The answers will vary because no two people are the same, what's serving one will not necessarily serve another, neither will the what's hurting one hurt another. But knowing the advantages and disadvantages can help you really see which side is more important. Is it more important to you to feel safe and guarded, or vulnerable and connected? Which is serving you in the interest of you goal?  How important is it to you to change? How hard are you willing to work in order to get rid of those disadvantages, or maybe you aren't really interested in getting rid of them at all?   

Wednesday, April 9, 2014

Mental Filter

If you suffer from shyness, anxiety about going into something new, or fear of not knowing what you are doing, or have any social phobia of any kind, you may be buying into the cognitive distortion which is a sub type of All or Nothing thinking, the "Mental Filter."  Mental filtering is when we pay especial attention to our limitations and weaknesses or outright flaws, and filter out the positive qualities we have.  This makes us feel vulnerable and saps our confidence, and the thought of facing situations where we don't know what to expect will cause massive amounts of anxiety.

Do you ever tell yourself any of the following?

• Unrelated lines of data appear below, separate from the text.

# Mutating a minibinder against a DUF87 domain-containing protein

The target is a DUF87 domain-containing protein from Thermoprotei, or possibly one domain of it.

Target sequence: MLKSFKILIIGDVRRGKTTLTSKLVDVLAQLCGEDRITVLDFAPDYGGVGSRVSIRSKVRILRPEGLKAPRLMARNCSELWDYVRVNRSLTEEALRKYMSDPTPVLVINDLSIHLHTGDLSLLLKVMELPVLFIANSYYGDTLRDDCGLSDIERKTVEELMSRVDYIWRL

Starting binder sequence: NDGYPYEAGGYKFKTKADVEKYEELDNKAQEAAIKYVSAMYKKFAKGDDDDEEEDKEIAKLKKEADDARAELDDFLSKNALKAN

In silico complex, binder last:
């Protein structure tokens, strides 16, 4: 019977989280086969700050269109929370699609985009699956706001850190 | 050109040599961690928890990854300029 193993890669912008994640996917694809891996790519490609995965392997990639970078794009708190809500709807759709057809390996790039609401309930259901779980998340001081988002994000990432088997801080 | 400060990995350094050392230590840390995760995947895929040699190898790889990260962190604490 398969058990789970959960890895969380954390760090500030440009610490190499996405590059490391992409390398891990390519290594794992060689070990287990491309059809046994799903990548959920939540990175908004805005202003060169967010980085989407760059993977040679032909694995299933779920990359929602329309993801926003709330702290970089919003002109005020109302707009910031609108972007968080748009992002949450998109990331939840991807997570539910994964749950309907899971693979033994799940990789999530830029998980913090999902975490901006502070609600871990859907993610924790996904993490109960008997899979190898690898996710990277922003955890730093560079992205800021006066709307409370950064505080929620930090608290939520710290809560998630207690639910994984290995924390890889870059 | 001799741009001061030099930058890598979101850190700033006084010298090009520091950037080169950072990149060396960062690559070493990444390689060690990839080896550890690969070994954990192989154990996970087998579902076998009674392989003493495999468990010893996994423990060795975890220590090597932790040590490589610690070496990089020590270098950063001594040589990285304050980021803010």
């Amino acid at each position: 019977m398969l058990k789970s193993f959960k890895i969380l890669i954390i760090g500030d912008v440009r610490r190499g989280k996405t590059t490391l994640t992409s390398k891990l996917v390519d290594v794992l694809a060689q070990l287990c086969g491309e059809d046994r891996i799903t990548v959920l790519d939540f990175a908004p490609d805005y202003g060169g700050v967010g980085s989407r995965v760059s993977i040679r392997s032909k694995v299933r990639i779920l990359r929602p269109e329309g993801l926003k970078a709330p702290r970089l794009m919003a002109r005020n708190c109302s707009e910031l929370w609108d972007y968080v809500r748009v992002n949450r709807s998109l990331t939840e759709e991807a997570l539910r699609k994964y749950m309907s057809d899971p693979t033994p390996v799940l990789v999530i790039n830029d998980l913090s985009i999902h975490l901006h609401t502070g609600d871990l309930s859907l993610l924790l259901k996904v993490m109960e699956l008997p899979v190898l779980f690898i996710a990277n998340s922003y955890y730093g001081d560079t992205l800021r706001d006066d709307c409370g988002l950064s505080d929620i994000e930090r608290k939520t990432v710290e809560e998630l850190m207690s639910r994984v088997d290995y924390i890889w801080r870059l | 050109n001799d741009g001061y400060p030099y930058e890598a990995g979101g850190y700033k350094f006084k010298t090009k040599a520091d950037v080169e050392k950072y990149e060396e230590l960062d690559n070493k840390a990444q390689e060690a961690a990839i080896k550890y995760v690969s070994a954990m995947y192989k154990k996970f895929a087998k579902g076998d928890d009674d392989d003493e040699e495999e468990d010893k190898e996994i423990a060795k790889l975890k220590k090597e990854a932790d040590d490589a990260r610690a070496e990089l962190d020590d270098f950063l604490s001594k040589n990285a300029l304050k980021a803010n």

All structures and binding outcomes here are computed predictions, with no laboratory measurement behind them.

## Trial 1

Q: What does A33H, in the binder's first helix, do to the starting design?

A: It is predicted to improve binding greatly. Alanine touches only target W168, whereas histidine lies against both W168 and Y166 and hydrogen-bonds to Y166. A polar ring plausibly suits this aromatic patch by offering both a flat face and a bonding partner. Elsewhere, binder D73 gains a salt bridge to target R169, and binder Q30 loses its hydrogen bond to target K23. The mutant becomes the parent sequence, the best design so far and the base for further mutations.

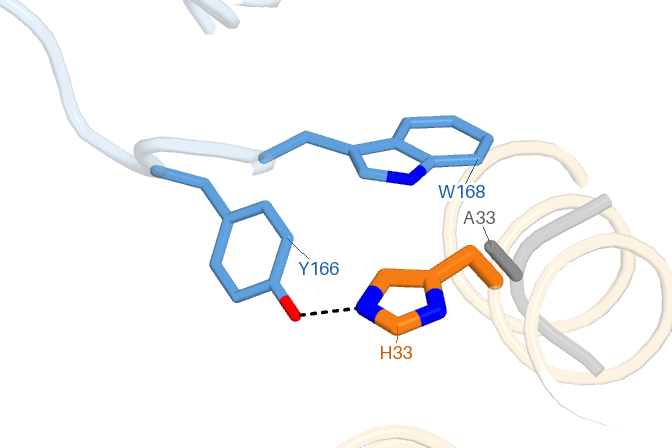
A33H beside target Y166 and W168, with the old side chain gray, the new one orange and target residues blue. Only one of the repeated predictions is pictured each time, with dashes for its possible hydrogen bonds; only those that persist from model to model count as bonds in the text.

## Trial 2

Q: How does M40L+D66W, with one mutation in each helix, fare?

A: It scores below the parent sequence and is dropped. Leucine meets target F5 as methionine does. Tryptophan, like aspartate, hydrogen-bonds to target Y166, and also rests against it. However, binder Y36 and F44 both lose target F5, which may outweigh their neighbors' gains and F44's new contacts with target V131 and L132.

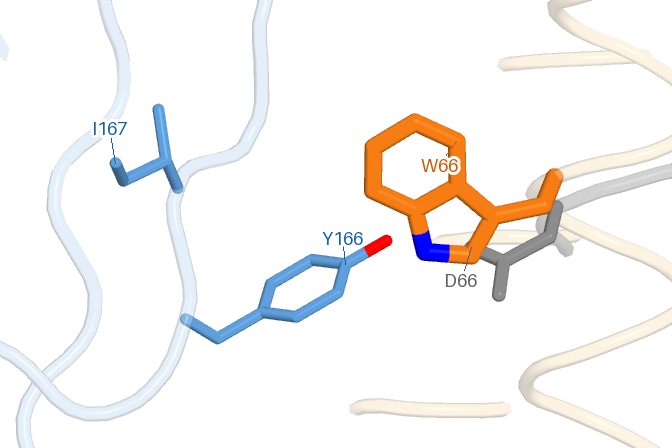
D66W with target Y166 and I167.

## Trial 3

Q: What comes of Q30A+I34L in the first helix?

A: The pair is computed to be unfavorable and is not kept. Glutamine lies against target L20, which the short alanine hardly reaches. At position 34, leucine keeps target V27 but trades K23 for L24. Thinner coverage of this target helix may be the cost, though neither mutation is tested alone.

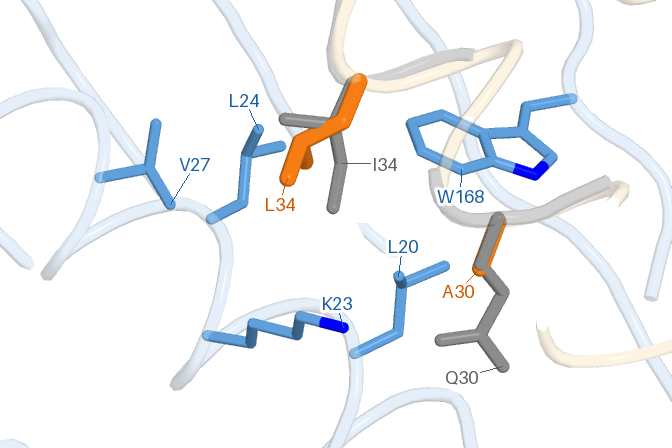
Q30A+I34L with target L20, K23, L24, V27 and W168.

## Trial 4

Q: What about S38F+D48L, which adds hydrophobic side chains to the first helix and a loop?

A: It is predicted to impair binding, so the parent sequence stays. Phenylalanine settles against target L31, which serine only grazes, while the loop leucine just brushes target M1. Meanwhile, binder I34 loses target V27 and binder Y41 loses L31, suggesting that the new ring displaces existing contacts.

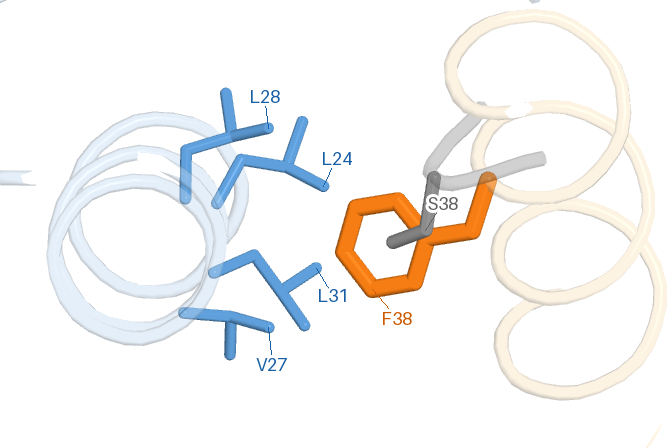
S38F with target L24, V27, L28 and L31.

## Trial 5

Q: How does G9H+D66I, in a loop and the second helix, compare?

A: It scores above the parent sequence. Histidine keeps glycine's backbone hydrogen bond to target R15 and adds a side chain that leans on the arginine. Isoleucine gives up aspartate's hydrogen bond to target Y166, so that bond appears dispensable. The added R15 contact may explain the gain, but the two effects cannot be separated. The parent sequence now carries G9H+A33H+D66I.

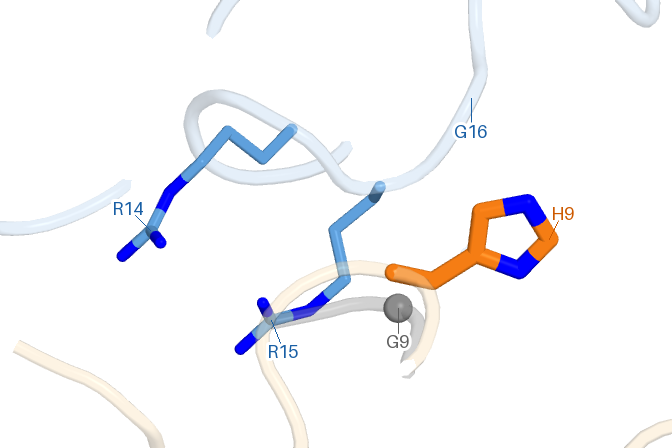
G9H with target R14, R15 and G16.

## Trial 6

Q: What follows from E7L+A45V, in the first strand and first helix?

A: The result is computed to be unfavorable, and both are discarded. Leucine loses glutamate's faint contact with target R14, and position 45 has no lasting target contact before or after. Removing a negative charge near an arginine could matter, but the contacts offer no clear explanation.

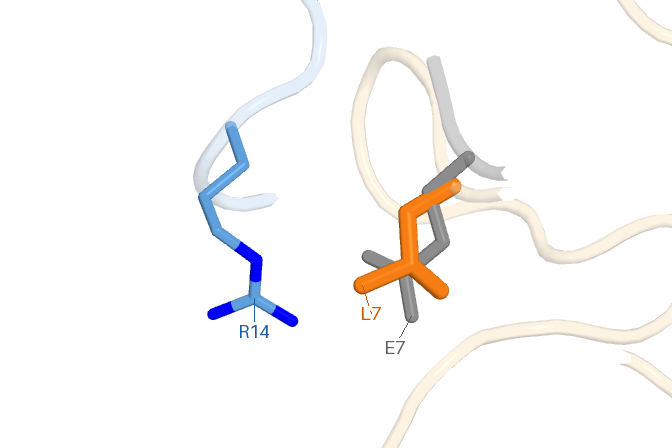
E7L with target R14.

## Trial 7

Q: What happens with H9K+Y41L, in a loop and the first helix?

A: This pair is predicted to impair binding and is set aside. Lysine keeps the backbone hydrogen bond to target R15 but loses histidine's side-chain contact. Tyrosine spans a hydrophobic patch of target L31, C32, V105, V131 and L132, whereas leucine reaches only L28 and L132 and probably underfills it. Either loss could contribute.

"I won't know what I'm doing."
"Everyone will think I'm weird or stupid."
"I can't do, that I already tried and couldn't do it."
"I made a mistake, I'm a loser."
"Everyone else seems to have it together, what's wrong with me?"
"That would be too [hard, humiliating, scary, embarrassing]"

Coupled with some other cognitive distortions, the Mental Filter is present in all of these statements.  Assuming that because you aren't the expert in a situation so you won't be able to handle it turns out to be self fulfilling prophecy; either you don't try so you never find out, or if you do try your hesitation and holding back will suggest to people that you truly can't handle it. Either way you get to avoid what you feel you can't do, and this only gives you another layer to add to the negative attributes list that you are holding in the mental filter sieve.

You owe it to yourself to stop filtering out all your positive qualities!  People are more than their negative attributes, much more. If your negative attributes count, so do your positive attributes.


It may take years to understand that you can be weak and its OK, but it will be revolutionary once you get it. It doesn't have to be one or the other, it can be both! Combat the mental filter with a combination of self defense and acceptance. Examples include:

Its true I'll never get everything done in a day that needs to be done. (acceptance)
I'll never be "good enough" but I am enough (acceptance and self defense)
I'm not able to completely control my emotions. (acceptance)
I'll make mistakes every day. (acceptance)
There will always be people who don't value me, judge me, and maybe even dislike me. (acceptance)
Some things are in my control, some are not, that is normal. (acceptance)
Some days I won't live up to my own standards and values. (acceptance)
I won't know all the answers. (acceptance)
I'll experience humiliation shame and fear. (acceptance)
I can accept these because it's OK, what we’re here for is to learn. (self defense)
Every day I can get up and try again. (self defense)
Every day I can be thankful for something. (self defense)
Every day I can step a little closer to my goals. (self defense)
I can endure, and save myself for days of happiness. (self defense)
I'm not an expert on everything but I have many strengths and talents. (acceptance and self defense)
I can use the strengths I have and apply them in situations I feel weak. (self defense)
I'll never give up holding to my standards and values. (self defense)
Where it truly matters to me, I excel. (self defense)

My favorite combination of acceptance and self defense sounds like this: "I'm weak and I'm strong. I'll never be 100% good or 100% bad. I'm capable and I'm limited, I fail and I succeed. There's no one like me out there so there's no one I'd rather be than me." 

These will help you will cure yourself of Mental Filter so you will be able to build the confidence you need to move in the direction you desire.